第9話はじめの一歩

「よし」

「じゃあ、出発するよ」

「うん。楽しみだねえ」

「はい、しゅっぱぁーつ!」

「なんだ?その声は」

シーニーは間抜けな声を出し、玄関の扉を開ける。そこにあるのは、いつも見ている風景だ。右側には青い海、左側には十軒じっけんほどの家。すべて、この村の住民のものだ。

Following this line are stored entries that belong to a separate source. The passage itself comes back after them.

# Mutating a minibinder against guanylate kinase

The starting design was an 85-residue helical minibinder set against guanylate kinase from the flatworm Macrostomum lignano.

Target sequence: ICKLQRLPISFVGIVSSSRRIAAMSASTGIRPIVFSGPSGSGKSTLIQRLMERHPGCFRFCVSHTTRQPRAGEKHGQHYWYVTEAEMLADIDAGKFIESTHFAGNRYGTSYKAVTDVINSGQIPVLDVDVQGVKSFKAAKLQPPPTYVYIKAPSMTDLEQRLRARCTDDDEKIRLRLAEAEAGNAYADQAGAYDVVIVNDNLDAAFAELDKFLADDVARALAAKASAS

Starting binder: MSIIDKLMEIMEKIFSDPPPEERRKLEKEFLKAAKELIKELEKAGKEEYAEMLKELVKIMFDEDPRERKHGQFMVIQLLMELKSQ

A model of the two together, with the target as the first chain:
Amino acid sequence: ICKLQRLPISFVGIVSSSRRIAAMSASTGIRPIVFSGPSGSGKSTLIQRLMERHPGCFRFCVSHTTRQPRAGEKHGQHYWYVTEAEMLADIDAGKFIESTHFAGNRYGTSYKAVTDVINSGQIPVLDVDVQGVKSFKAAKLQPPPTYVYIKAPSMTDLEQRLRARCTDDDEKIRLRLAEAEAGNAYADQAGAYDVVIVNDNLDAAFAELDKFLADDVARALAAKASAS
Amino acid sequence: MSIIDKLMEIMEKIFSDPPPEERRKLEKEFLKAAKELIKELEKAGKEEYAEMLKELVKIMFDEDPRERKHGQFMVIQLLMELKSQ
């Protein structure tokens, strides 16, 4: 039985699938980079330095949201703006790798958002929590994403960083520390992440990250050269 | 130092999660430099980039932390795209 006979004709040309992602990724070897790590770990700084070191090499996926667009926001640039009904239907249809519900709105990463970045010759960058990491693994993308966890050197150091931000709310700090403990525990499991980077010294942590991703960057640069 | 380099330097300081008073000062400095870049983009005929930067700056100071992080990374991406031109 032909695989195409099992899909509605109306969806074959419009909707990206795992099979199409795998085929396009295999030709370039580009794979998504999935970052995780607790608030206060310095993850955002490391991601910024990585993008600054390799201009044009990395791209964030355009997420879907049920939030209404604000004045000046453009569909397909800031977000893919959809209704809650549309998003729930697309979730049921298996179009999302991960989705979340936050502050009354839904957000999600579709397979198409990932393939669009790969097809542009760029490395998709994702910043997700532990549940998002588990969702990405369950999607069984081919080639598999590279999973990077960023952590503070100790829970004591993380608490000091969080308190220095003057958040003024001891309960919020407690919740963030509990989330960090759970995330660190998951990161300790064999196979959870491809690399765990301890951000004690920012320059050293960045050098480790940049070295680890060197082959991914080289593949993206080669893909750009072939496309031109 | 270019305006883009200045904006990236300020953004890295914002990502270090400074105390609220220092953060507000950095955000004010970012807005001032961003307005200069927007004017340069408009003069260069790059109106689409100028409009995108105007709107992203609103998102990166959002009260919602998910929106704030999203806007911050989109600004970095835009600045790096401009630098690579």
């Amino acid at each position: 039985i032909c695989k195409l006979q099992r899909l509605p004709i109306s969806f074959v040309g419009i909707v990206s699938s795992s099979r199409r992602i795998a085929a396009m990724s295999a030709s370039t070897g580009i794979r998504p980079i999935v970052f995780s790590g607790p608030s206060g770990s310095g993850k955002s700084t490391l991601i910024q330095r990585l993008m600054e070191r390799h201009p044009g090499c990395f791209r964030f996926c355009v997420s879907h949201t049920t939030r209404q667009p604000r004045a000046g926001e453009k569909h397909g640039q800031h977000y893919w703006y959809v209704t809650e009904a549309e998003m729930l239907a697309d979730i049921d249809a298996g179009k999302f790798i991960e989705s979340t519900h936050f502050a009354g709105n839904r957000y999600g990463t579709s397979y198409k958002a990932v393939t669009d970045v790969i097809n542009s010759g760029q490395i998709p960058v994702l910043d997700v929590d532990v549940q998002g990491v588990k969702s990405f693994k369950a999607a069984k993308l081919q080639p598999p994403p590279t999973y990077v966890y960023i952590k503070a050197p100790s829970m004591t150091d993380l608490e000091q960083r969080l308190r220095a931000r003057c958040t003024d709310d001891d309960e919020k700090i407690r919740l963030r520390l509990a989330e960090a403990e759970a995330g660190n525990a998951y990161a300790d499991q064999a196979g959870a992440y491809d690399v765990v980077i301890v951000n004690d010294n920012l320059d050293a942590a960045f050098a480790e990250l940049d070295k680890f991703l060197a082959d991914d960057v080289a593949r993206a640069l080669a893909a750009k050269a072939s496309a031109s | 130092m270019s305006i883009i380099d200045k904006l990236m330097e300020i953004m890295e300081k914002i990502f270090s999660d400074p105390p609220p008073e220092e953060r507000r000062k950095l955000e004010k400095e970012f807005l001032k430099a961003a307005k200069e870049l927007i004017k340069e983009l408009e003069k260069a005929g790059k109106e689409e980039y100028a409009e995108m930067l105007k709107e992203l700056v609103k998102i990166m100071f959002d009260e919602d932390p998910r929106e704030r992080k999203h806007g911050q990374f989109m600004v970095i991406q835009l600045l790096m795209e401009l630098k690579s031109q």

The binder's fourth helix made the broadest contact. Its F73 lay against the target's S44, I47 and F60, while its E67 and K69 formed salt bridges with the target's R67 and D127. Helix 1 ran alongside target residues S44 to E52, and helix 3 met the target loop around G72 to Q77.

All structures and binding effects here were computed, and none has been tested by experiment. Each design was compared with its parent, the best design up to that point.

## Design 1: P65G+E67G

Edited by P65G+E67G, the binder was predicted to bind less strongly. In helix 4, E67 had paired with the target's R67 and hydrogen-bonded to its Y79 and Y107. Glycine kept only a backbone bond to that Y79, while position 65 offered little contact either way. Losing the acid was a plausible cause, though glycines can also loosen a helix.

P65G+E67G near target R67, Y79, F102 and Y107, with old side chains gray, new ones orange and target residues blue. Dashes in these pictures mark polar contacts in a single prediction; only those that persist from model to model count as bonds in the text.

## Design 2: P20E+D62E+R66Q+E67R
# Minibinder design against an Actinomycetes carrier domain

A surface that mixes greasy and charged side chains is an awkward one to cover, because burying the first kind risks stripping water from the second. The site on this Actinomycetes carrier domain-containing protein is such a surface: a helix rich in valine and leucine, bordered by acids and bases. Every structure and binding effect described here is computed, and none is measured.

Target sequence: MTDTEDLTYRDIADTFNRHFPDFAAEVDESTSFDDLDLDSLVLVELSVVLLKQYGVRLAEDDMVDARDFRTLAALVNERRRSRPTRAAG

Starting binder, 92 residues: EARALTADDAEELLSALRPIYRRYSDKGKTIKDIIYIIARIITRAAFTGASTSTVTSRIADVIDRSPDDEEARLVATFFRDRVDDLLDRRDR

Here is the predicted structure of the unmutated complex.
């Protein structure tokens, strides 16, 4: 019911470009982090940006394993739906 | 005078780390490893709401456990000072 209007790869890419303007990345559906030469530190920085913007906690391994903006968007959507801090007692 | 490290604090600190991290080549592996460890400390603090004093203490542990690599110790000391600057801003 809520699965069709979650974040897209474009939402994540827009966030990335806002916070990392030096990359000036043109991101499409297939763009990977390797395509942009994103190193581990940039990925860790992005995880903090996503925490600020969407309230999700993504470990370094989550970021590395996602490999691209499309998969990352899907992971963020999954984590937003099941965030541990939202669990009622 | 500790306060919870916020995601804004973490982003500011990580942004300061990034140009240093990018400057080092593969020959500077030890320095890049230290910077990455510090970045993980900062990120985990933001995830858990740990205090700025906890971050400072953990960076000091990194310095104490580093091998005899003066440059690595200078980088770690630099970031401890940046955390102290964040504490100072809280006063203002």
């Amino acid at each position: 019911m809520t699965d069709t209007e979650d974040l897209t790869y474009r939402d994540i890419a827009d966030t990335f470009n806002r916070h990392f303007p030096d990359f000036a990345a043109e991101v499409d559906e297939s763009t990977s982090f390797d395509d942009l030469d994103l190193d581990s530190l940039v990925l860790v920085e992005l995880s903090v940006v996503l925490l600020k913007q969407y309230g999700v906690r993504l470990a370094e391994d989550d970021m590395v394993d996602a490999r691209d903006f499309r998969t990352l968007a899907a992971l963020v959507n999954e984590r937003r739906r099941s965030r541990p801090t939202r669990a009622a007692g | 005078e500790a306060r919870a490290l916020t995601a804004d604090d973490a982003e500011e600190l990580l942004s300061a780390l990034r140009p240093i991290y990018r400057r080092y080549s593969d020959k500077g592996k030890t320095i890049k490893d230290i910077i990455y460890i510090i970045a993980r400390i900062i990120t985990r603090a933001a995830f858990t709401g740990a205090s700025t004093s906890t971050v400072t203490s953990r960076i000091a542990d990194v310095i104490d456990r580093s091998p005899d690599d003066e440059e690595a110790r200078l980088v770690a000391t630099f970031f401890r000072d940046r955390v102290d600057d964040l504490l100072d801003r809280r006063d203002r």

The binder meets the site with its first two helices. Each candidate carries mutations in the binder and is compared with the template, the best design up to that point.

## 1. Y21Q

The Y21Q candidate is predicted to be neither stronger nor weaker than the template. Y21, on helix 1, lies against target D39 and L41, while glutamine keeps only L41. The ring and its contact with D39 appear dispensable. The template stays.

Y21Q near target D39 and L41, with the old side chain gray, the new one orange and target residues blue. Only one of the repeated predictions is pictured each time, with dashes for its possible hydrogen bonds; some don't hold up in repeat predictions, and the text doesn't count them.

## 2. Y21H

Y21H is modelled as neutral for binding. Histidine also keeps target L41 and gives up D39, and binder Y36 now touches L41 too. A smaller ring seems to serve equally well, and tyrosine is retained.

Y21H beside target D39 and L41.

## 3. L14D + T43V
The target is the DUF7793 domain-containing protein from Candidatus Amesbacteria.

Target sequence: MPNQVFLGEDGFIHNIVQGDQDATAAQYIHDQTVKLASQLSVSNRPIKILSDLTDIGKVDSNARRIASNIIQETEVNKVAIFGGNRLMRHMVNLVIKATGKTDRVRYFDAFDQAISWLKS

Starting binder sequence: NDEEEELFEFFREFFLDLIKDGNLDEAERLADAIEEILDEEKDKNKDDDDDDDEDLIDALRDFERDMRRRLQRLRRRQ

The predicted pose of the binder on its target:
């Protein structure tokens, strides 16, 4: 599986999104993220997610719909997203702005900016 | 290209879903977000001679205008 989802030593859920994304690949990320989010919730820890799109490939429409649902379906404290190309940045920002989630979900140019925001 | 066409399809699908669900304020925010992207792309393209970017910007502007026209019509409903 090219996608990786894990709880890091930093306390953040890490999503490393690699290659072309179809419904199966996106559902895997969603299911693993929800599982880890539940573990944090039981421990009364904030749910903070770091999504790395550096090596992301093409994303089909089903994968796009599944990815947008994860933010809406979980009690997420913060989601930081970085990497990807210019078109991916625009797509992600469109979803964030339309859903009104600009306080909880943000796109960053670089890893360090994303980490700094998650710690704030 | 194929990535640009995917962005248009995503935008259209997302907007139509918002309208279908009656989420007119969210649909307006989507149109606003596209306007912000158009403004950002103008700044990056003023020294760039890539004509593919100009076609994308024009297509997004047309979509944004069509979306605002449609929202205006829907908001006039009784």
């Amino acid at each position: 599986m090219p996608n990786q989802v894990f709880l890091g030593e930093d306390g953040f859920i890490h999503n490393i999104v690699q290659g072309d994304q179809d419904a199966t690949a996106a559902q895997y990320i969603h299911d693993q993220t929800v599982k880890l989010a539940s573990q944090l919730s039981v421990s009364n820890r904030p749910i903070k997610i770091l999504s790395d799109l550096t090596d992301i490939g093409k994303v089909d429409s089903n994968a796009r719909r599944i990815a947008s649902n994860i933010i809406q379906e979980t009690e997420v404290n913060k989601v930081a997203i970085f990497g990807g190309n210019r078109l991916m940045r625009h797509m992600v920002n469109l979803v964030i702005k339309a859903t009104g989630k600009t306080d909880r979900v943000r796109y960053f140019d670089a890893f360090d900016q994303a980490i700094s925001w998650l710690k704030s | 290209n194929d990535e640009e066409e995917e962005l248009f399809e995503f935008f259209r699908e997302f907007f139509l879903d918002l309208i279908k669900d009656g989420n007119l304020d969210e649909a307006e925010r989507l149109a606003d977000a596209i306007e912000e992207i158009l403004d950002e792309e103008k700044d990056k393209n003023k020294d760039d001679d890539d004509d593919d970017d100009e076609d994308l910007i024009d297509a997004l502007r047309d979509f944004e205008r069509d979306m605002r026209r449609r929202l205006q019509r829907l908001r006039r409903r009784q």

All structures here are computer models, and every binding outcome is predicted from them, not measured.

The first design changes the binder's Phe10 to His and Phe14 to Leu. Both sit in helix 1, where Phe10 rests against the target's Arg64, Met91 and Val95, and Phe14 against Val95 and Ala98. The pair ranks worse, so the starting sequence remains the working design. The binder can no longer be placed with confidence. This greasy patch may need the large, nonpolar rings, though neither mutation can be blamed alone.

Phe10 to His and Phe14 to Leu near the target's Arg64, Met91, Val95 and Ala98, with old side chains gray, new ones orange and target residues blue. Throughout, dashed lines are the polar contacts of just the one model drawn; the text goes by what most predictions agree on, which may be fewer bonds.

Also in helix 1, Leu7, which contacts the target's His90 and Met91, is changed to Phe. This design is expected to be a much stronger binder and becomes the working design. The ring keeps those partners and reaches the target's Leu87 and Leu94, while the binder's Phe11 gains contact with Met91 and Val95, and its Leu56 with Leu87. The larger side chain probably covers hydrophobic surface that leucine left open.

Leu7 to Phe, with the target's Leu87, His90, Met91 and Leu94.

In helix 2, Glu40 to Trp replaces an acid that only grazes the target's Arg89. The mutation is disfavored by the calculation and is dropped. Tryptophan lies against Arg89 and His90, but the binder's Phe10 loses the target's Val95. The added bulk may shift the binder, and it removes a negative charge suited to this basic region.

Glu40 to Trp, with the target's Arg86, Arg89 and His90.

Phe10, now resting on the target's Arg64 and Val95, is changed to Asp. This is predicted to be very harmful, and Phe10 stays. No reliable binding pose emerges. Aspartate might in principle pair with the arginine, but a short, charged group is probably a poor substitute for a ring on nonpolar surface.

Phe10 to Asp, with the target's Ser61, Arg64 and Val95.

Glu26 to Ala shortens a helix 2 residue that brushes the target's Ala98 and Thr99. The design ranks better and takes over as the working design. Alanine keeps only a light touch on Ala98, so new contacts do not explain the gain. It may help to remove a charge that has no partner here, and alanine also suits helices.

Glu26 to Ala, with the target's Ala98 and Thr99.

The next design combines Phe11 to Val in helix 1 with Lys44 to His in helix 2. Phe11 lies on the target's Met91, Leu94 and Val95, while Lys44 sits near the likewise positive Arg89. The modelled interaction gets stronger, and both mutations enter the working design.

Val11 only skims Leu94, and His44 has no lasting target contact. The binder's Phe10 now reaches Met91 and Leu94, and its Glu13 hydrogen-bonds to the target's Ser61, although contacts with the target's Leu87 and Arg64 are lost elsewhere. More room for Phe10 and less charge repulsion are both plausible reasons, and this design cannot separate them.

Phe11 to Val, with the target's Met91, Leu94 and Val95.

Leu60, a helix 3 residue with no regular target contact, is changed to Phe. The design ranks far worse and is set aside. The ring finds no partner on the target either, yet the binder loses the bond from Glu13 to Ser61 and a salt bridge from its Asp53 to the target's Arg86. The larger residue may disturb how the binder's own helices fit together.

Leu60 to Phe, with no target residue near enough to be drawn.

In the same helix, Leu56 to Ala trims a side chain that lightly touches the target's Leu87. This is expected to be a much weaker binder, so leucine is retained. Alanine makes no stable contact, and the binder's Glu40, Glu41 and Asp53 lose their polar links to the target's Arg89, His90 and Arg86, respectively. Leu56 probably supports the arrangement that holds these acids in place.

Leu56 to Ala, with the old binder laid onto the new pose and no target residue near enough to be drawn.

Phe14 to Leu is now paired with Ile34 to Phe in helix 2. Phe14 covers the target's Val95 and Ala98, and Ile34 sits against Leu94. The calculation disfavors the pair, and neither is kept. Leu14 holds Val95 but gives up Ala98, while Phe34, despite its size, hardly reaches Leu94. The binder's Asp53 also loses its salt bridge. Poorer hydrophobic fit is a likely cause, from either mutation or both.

「この村も、ちょっとばかし留守にすることになるな。」

「ちょっとで済ますな」

「いや実際ちょっとだからしょうがねえだろ」

「お前の時間感覚じかんかんかくは一生理解できん」

「俺だって人間の血が多い奴のことはわからん」

「うちもわかんないよお。」

「なにが?」

「二人が何の話してるのかがねえ」

(何もわかっとらんな!)

本当に何も理解していない。まあ、チョウラは場の雰囲気ふんいきなごますのがうまいので、喧嘩したときに約三十秒で止めてくれるのは感謝しかない。ただし空気が読めない、というおまけ付きだが。

「ねえねえ、何の話してたのお?」

「人間似の耳隠しのエルフのことはわからんって話」

「人間似の耳隠しのエルフって、長い名前だねえ」

(名前じゃねえ!)

「声出てんぞ」

「あー。うん。聞かなかったことにしといて、うん。」

「わかったよお!」

(お前じゃねえ!)

今のはホワスに向かって言ったんだが、もうなんかどうでもいい気がしてきた。早めにあきらめといた方が、絶対楽だ。

「で、こっからはまずは南に行くんだよな?」

「うん。あとついでに、買い出しもしないと。食糧ゼロのまま行くのは無理でしょ」

「どこで買うんだ?」

「隣の町」

「ちょっと遠くないか?この村じゃダメなのかよ」

(この村、、、、、)

この村と言われても、ここにあるのは十軒の家のみだ。

「なんか不機嫌な小父おじさんとことか、金払えばくれるだろ。野菜くらいなら」

「そう上手くいくもんかねえ」

「とにかく行こうよお。日が暮れちゃうよお。」

「まだ午前十時な」

「隣町行くよ。それに、ちょっとなら食べ物はあるでしょ」

「、、、わかった」

「ん」

 隣町はなかなか遠いが、まあ一日あれば着く。今の手持ちの食糧で何とかなるだろう。 それに、不機嫌な小父さんは先日チョウラがブチギレさせたばかりなので話すのは気が引ける。「野菜をもらいたい」なんて言ったら、まあ怖い怖い。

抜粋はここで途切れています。